Perhaps Ms Johnson’s Winthrop photos she took earlier contain a more accurate picture of the number of people that were there than her count shortly before noon. However, there’s something else that I noticed while I was there. The Winthrop protest didn’t break up quickly at noon and went fairly well past the scheduled end time. I was involved in talking to a small group of participants, but I checked the time at about 12:20pm and was surprised at the number of people still there. I can say that shortly after noon, there were at least 2 dozen people still standing around with signs and still looking like a cohesive group of protesters. I didn’t leave until after the event had really broken up after about 12:40pm.

I’ll disclose how I arrived at my own crowd numbers and my counting criteria. In what was apparently the peak attendance of the Winthrop demonstration, just after 11:30am, I walked through the group on the bridge and personally counted fifty-eight (58) people participating there and in the immediate vicinity, but not including babies or toddlers. I added a handful of people who I knew were there earlier, or saw leaving just as I arrived. This is how I arrived at my reported count of “over 60 people”.

For the Twisp demonstration, reported by the MVN as “about three dozen”, I personally counted sixty-five people in attendance just after the scheduled halfway point of the event. In talking with several organizers, they had estimated that about another 40 people had attended and left during the first half of the event. I reported the total but didn’t break out those numbers in the article, and in retrospect, I should have clarified that.
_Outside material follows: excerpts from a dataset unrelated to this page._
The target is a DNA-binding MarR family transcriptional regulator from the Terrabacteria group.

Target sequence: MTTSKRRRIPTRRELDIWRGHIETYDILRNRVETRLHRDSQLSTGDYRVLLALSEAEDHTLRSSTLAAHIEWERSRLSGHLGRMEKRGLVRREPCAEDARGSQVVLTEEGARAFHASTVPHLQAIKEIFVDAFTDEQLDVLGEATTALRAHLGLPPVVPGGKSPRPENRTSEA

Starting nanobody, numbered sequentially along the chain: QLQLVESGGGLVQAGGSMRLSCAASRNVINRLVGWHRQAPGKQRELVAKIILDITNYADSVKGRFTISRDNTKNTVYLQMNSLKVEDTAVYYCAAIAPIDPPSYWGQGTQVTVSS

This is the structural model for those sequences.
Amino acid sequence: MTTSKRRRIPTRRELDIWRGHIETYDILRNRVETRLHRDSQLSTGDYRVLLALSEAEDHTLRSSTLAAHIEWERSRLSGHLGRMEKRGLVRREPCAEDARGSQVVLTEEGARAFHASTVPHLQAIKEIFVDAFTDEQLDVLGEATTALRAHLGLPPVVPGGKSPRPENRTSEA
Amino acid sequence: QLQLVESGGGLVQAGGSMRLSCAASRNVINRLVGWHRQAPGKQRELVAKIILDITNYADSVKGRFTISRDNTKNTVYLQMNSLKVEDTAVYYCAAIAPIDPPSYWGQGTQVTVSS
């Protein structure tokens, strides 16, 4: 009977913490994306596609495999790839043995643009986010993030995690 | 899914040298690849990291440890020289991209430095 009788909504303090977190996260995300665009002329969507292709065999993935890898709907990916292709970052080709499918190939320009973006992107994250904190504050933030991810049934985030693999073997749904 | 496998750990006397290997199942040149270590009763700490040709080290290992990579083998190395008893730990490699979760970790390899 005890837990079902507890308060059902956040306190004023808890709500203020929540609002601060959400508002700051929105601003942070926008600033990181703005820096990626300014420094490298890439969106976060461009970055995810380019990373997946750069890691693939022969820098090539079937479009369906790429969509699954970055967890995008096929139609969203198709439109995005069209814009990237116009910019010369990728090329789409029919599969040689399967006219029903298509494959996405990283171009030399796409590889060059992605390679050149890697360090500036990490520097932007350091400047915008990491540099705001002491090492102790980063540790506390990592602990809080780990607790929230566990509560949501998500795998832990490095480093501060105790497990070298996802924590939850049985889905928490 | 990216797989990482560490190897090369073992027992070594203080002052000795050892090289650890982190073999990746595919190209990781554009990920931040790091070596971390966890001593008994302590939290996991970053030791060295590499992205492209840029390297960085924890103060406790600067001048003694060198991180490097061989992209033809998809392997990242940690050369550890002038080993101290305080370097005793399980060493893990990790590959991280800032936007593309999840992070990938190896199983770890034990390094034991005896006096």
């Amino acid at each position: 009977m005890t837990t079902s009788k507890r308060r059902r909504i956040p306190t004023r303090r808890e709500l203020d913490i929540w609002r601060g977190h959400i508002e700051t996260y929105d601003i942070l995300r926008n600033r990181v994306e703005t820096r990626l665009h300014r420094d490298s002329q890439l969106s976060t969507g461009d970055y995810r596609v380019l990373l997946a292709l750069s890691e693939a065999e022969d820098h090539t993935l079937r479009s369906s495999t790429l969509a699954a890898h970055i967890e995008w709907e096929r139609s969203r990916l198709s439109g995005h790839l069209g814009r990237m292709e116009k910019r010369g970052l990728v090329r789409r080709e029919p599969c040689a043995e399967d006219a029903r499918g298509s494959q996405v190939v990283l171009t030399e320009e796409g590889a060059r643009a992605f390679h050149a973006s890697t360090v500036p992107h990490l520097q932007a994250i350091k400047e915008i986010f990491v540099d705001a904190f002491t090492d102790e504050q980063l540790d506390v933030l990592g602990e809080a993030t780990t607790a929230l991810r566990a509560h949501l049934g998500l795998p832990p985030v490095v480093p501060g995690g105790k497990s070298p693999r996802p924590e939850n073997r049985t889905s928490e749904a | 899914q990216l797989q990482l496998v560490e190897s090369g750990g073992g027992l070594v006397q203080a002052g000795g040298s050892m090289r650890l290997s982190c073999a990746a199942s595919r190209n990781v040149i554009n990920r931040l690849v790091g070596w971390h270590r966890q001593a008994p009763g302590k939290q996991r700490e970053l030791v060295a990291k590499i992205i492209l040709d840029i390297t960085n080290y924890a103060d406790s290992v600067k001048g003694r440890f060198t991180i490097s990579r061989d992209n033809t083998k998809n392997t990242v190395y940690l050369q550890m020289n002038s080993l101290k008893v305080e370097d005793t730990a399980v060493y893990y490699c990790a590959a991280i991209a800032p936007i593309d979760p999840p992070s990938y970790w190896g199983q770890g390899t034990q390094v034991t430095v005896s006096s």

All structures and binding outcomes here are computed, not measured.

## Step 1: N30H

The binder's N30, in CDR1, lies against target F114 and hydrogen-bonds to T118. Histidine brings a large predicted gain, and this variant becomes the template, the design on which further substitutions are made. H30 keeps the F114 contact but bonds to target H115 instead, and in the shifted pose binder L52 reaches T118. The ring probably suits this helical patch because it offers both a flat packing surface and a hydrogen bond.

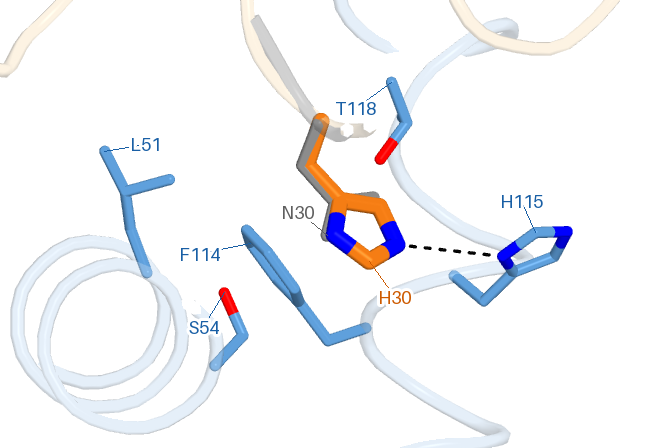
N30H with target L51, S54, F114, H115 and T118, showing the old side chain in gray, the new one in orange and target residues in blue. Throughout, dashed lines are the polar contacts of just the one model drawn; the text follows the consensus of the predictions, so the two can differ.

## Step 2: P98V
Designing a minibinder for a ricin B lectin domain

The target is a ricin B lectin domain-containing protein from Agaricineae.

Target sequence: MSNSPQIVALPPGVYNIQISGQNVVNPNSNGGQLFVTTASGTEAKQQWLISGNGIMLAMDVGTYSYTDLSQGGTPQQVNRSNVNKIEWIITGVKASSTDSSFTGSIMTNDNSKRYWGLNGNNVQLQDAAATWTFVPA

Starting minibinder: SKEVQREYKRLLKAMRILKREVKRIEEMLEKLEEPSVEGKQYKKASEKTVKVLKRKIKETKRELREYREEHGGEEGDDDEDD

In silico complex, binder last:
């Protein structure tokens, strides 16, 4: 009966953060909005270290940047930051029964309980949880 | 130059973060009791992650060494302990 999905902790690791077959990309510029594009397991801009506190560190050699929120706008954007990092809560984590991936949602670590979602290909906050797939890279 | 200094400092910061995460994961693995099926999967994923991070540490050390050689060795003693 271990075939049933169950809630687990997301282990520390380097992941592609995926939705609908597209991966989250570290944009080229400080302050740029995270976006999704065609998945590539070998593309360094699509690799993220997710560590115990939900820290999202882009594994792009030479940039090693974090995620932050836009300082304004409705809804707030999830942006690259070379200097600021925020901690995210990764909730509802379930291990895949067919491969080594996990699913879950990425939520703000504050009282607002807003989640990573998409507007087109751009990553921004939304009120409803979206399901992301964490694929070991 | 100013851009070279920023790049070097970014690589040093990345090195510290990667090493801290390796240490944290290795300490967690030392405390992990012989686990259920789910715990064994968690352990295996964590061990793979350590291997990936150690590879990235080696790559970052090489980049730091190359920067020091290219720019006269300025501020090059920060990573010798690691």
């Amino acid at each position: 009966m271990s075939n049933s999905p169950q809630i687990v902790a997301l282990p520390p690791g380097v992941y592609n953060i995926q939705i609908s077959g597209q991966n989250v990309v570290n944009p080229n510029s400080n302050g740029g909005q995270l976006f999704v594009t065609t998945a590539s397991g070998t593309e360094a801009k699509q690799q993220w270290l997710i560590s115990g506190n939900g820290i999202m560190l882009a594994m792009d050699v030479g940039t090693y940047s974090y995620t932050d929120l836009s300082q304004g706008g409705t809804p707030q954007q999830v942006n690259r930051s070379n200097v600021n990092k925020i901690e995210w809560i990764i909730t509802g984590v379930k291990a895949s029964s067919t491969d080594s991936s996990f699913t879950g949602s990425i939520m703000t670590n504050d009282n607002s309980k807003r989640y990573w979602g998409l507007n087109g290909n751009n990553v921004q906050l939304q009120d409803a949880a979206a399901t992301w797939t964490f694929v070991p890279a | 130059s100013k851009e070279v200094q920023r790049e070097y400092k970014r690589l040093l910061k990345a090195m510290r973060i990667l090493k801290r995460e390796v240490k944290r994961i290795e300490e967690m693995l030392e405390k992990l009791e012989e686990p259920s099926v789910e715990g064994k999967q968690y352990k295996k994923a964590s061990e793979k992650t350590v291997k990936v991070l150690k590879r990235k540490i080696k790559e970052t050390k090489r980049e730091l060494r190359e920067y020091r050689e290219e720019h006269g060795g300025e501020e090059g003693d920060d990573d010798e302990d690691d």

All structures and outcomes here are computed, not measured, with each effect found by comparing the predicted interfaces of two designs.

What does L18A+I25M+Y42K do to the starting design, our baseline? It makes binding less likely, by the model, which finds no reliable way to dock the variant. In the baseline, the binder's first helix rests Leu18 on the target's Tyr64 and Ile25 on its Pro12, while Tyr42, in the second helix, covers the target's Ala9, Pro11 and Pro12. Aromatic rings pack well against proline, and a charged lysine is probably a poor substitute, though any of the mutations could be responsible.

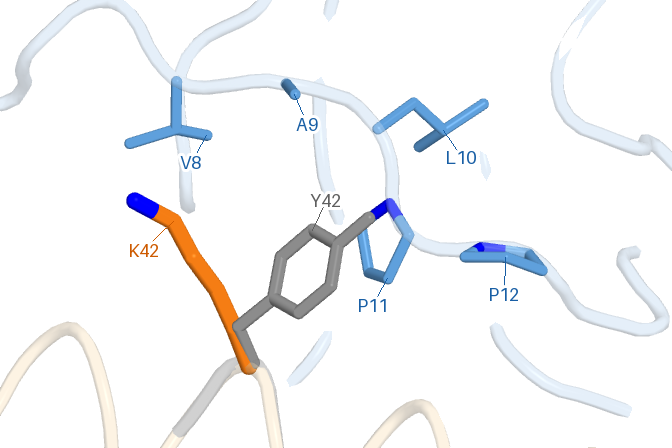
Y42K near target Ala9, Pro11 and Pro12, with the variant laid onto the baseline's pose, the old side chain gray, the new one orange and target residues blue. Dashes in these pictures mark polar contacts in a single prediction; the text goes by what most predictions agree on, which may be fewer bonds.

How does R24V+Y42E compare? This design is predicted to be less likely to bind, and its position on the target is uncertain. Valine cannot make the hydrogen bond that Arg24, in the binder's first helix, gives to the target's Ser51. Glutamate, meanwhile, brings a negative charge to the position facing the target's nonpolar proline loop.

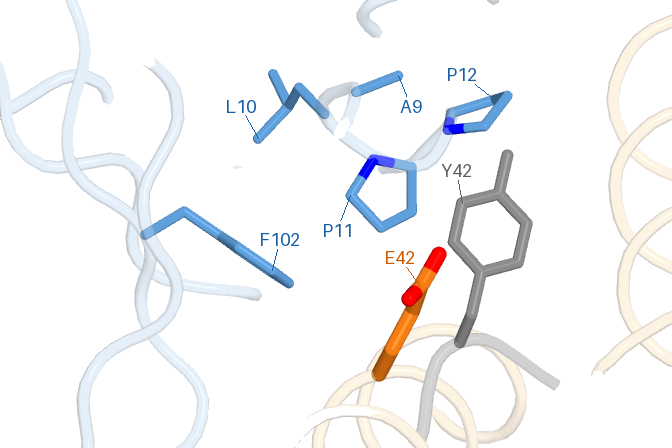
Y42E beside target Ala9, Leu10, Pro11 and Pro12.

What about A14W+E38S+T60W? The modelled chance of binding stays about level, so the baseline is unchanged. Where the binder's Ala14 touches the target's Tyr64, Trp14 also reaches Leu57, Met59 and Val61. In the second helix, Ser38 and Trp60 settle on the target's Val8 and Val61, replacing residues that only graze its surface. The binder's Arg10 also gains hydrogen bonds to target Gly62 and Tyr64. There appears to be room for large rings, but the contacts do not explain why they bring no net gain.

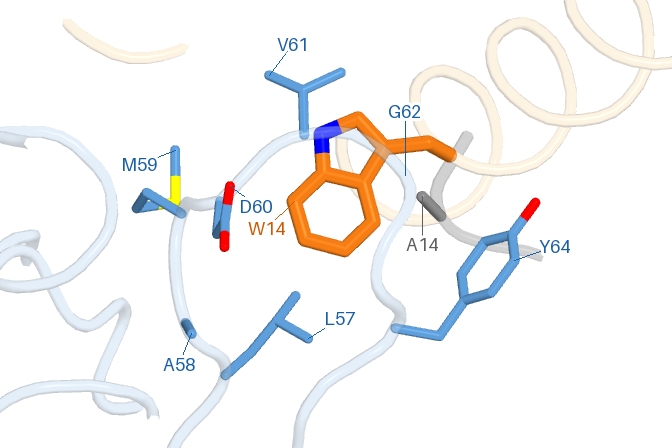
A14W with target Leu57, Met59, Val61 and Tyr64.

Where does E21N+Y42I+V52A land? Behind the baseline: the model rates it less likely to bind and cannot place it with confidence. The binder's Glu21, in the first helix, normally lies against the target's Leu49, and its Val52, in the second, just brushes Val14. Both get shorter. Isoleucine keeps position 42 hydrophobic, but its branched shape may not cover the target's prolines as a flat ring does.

Perhaps in the future, MVN reporters should remember to count participants in an event well before that event ends. Taking wide photos earlier could also help with this. Also, when interviewing someone that you don’t personally agree with, it is probably not the time for you to interject your own beliefs and advocate for your own viewpoint. I do hope that between my reports and those of the MVN reporters, together we can provide an accurate picture of some important events happening in the valley for those interested but that were not able to be there themselves.